(Records from a collection)
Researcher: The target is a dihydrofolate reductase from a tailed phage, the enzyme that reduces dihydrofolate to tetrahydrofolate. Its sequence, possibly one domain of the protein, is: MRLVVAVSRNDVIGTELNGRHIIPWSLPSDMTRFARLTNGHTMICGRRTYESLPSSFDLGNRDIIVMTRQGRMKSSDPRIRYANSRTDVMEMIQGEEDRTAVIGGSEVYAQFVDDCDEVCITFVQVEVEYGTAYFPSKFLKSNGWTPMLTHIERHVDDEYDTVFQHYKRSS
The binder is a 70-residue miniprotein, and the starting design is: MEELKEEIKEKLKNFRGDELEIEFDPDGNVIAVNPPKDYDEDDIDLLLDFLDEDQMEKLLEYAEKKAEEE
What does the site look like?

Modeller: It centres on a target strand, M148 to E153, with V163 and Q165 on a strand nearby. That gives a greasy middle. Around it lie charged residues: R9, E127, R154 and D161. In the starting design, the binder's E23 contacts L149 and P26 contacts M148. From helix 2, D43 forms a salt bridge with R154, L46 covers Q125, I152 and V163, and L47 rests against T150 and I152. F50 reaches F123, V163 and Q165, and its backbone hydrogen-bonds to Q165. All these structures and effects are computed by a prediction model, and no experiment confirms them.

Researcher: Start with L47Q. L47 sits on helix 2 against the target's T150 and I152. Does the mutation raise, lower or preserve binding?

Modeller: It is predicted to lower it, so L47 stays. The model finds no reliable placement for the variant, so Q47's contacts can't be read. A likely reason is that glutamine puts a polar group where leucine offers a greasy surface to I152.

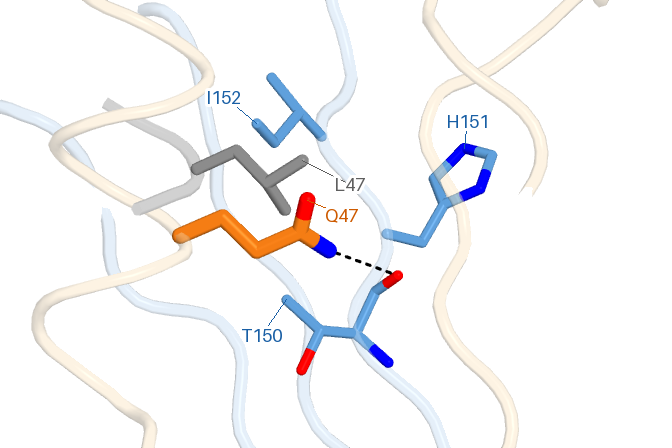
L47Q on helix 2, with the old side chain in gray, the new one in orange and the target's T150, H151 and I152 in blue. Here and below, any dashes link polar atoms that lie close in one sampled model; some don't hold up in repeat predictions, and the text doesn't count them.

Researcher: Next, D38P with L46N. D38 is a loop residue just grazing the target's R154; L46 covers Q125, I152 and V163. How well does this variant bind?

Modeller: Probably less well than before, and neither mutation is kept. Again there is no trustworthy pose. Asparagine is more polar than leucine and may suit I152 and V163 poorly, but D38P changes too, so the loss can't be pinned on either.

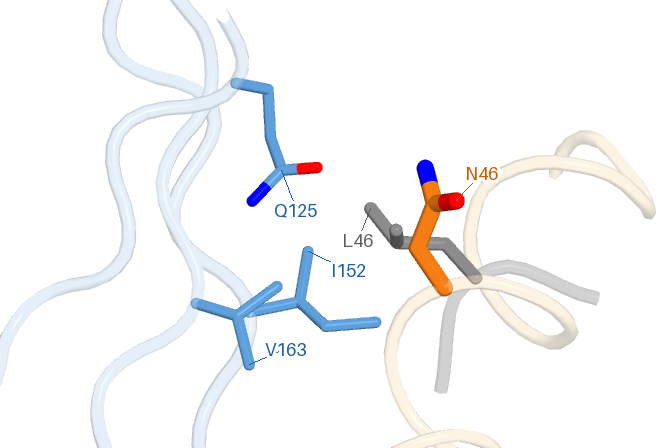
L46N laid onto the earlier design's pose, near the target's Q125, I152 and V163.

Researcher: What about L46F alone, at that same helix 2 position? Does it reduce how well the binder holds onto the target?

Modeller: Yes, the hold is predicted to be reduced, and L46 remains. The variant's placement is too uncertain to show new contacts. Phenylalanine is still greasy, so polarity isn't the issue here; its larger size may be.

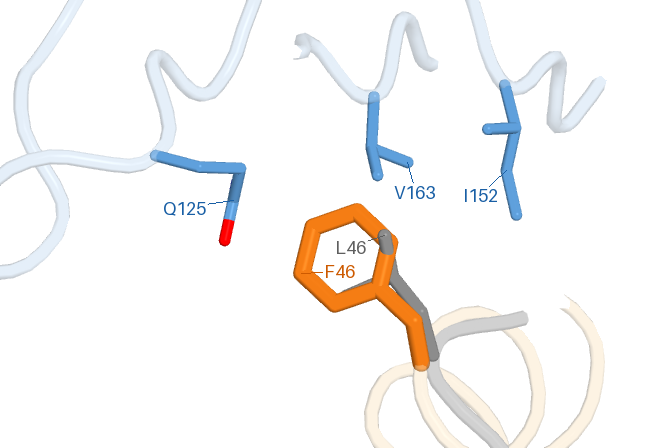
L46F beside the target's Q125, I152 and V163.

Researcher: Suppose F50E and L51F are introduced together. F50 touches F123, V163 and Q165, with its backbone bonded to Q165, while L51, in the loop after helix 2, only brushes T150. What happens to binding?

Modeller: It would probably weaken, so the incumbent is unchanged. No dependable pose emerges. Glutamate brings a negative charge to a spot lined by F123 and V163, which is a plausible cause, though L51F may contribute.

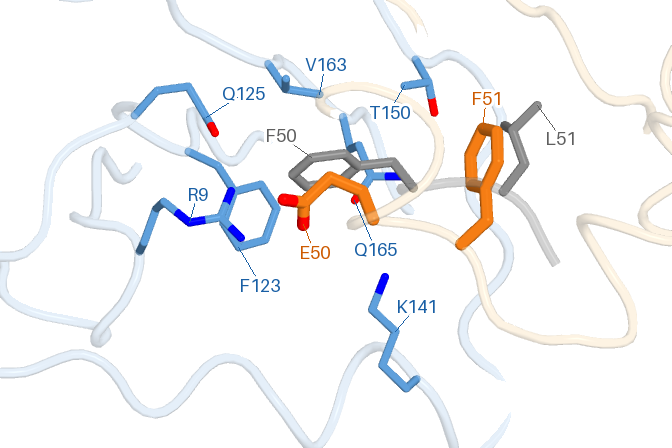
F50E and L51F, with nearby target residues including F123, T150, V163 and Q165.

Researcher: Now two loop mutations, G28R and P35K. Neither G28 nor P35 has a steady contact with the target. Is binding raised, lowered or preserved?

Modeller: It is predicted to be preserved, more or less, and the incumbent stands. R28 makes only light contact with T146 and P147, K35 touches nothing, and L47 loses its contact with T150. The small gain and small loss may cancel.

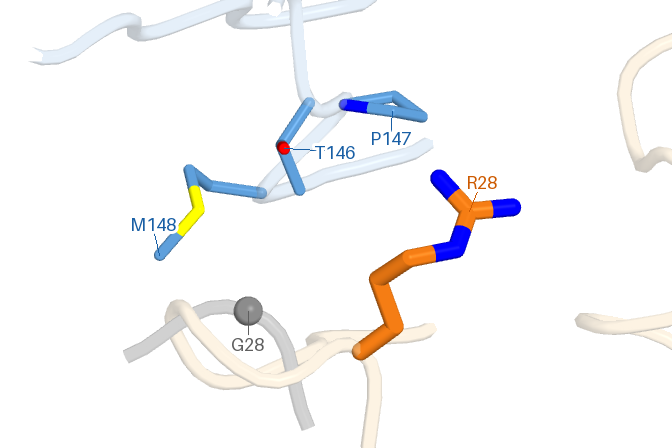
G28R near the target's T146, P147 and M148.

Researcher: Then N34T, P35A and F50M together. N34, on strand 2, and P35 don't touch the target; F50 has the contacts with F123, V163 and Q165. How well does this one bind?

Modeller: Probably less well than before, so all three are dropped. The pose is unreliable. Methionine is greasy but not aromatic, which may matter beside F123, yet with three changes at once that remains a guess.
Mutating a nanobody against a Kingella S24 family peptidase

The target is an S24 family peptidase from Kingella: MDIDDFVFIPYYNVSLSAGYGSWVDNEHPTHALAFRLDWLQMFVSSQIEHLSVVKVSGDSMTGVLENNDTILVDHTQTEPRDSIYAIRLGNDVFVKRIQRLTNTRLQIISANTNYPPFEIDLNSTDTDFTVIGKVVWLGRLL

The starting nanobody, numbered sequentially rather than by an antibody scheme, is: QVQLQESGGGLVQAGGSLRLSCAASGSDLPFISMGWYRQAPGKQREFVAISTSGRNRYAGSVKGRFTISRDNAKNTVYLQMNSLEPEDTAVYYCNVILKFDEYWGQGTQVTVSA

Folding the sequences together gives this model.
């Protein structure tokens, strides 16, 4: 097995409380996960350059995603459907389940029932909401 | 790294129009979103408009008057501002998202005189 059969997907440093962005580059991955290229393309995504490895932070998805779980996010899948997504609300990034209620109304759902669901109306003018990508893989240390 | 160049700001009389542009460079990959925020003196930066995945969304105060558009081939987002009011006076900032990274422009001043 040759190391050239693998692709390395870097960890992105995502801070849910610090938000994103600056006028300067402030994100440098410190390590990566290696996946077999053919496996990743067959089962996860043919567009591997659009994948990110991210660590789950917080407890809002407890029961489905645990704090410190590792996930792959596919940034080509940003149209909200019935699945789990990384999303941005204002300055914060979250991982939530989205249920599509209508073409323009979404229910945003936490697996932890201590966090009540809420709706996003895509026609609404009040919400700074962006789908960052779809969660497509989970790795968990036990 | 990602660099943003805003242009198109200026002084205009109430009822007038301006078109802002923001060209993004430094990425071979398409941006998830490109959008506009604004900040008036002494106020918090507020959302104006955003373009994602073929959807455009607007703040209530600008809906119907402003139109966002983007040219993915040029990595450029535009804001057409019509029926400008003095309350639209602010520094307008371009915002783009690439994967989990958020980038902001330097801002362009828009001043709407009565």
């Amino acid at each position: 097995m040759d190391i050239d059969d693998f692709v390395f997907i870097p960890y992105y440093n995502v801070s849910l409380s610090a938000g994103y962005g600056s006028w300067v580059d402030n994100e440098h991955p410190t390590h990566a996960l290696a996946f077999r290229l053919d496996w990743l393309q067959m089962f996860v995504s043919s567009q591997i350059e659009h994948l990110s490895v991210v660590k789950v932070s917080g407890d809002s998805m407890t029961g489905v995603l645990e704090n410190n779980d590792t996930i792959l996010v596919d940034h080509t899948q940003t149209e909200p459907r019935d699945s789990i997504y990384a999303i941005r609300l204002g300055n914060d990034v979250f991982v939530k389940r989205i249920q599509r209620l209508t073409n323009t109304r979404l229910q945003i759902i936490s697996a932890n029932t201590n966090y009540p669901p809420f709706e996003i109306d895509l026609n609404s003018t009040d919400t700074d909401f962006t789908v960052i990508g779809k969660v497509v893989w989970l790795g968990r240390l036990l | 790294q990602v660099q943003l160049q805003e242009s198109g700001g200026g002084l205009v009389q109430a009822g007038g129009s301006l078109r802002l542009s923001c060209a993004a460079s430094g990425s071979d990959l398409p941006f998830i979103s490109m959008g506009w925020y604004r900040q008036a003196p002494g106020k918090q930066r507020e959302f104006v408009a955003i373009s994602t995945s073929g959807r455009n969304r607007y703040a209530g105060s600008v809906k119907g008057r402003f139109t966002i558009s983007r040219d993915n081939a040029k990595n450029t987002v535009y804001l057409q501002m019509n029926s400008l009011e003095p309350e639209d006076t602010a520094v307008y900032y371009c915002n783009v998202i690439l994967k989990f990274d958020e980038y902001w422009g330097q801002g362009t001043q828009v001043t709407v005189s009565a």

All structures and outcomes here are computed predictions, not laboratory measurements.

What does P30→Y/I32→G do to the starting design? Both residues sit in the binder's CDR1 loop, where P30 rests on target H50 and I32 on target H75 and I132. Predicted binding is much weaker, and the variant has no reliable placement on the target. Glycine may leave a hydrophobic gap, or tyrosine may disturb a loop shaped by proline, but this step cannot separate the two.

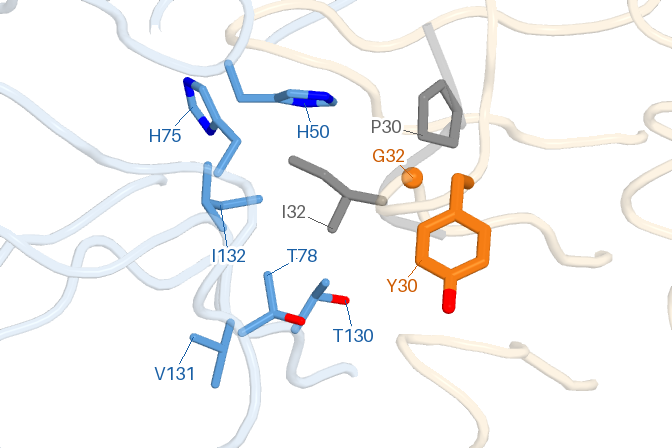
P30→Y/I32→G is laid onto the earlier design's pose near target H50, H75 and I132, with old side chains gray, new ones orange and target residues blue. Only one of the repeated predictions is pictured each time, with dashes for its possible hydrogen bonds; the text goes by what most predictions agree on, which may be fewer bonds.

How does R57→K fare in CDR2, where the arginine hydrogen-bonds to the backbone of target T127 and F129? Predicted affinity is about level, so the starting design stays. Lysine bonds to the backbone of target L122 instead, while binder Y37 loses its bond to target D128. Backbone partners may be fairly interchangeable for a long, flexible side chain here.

What you need to do => In the data above, repeat exactly each line from the first through the line that contains "What does the site look like?", and give nothing else.

Response =>
Researcher: The target is a dihydrofolate reductase from a tailed phage, the enzyme that reduces dihydrofolate to tetrahydrofolate. Its sequence, possibly one domain of the protein, is: MRLVVAVSRNDVIGTELNGRHIIPWSLPSDMTRFARLTNGHTMICGRRTYESLPSSFDLGNRDIIVMTRQGRMKSSDPRIRYANSRTDVMEMIQGEEDRTAVIGGSEVYAQFVDDCDEVCITFVQVEVEYGTAYFPSKFLKSNGWTPMLTHIERHVDDEYDTVFQHYKRSS
The binder is a 70-residue miniprotein, and the starting design is: MEELKEEIKEKLKNFRGDELEIEFDPDGNVIAVNPPKDYDEDDIDLLLDFLDEDQMEKLLEYAEKKAEEE
What does the site look like?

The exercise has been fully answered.